South African blogger Herman Manson has posted an article on Memeburn ('the South African Mashable'), questioning whether that by breaking news, Twitter will also break journalism.
There are plenty of examples of tweets being reported as fact without them being checked. For example, the (UK) Daily Mail reported that the iPhone4 was being recalled after a Steve Jobs Twitter account - a fake one - sent out a message about it.
Similarly in South Africa, Manson looks at what happened in South Africa after ex police commissioner Jackie Selebi was found guilty of corruption.
If you scanned Twitter immediately after the trial you would have thought that Selebi was guilty of both corruption and obstructing justice. But actually Selebi was only guilty of the 1st charge. The problem was that in the haste to get the 1st tweet out, a journalist got it wrong and with the tweets and retweets, this then became the story.
Manson points to an econsultancy piece by Jake Hird where he published an infographic showing how news breaks and spreads post Twitter.

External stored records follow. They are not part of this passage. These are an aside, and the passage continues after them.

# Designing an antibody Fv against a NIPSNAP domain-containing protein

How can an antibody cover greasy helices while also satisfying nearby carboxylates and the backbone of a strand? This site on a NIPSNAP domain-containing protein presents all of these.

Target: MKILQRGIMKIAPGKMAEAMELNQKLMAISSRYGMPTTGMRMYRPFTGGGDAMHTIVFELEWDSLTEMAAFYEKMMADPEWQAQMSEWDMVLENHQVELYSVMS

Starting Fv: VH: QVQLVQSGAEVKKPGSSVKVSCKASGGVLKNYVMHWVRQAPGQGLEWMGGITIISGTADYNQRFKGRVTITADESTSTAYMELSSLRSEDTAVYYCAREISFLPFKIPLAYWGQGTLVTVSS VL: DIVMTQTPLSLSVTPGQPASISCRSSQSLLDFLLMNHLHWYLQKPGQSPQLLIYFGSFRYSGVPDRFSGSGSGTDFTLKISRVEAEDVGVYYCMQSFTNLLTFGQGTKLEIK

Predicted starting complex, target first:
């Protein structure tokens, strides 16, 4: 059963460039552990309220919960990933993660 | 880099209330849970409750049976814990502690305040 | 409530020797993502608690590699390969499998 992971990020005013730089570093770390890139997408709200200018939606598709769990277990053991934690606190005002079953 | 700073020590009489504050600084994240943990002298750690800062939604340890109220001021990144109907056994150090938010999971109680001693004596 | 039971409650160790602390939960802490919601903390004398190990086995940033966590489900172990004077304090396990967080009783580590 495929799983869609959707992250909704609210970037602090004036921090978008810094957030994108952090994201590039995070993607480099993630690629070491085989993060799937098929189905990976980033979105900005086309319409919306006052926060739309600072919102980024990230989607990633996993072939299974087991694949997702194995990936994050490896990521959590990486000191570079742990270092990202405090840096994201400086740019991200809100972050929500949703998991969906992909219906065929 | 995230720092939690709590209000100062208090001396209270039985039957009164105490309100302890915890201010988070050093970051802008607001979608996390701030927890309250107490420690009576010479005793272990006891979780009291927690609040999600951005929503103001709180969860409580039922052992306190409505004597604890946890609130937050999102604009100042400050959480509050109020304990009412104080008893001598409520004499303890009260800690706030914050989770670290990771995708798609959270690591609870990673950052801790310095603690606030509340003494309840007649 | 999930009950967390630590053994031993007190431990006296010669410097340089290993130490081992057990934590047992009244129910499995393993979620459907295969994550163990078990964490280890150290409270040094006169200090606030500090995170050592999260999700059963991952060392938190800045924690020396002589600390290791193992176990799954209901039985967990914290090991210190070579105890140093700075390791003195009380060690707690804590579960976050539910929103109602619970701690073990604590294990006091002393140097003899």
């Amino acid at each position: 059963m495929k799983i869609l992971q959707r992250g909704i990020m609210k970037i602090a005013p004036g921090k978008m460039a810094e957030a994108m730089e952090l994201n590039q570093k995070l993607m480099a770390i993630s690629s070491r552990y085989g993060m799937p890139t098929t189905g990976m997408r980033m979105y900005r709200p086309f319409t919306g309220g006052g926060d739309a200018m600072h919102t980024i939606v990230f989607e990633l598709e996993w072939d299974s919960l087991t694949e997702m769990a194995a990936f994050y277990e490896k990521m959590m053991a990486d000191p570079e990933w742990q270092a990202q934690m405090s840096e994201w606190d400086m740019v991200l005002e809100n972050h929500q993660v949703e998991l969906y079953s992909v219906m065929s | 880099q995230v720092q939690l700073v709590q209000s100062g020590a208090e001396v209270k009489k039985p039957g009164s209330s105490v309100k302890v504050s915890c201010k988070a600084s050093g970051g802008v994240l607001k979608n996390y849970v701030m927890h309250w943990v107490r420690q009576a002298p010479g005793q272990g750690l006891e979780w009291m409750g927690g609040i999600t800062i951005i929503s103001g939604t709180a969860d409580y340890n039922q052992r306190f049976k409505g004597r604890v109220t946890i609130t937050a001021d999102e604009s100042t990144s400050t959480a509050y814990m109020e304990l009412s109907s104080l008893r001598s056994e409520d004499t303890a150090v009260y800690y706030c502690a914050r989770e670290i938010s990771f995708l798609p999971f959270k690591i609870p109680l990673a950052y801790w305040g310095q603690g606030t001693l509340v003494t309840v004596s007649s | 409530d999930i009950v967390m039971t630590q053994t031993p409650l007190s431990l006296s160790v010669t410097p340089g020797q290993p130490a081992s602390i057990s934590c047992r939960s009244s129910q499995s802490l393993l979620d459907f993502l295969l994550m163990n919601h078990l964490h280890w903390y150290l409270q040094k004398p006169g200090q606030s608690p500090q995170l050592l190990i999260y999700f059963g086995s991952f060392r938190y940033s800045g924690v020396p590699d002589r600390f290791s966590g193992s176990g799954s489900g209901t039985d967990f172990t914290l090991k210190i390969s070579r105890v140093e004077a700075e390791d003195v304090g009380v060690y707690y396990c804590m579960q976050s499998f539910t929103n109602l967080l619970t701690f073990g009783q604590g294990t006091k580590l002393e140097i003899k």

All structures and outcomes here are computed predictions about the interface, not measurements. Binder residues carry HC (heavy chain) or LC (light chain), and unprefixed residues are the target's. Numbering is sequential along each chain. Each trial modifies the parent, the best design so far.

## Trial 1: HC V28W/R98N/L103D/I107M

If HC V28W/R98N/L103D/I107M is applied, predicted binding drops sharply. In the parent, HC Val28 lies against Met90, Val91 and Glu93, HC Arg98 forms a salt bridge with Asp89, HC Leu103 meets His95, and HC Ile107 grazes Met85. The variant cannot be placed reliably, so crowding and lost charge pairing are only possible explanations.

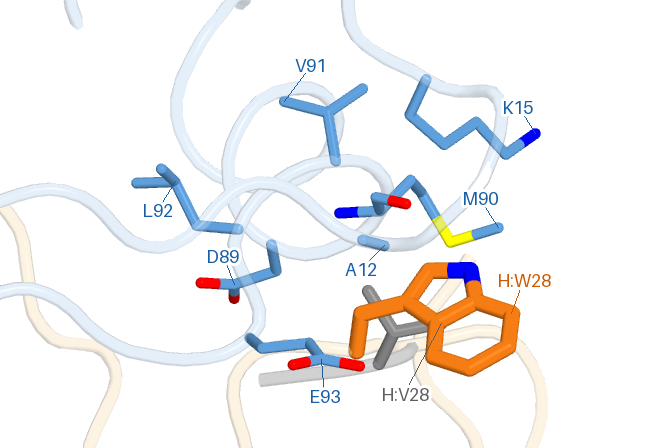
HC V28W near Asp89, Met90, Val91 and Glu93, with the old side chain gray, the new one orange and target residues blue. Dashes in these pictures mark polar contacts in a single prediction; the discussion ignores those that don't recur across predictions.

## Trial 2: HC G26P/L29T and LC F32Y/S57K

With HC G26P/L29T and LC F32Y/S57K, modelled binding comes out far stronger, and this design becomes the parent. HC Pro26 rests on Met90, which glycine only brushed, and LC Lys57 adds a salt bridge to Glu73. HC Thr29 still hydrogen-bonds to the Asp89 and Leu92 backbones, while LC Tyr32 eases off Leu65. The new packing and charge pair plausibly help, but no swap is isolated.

As Jake's graphic shows, Twitter very often precedes news outlets in spreading news, which means a lot of editors end up playing catch-up.
Urging journalists to add social media and Twitter into their codes of conduct, Manson says: "With Twitter able to deliver news quickly and to a potentially huge audience due to its viral nature, already-pressured newsrooms are under increasing pressure to get content out, and to get it out fast."
And when they get it wrong based on a series of tweets, the damage is done - in the Jackie Selebi case, a correction was tweeted out, but by then, the original Twitter version had become gospel.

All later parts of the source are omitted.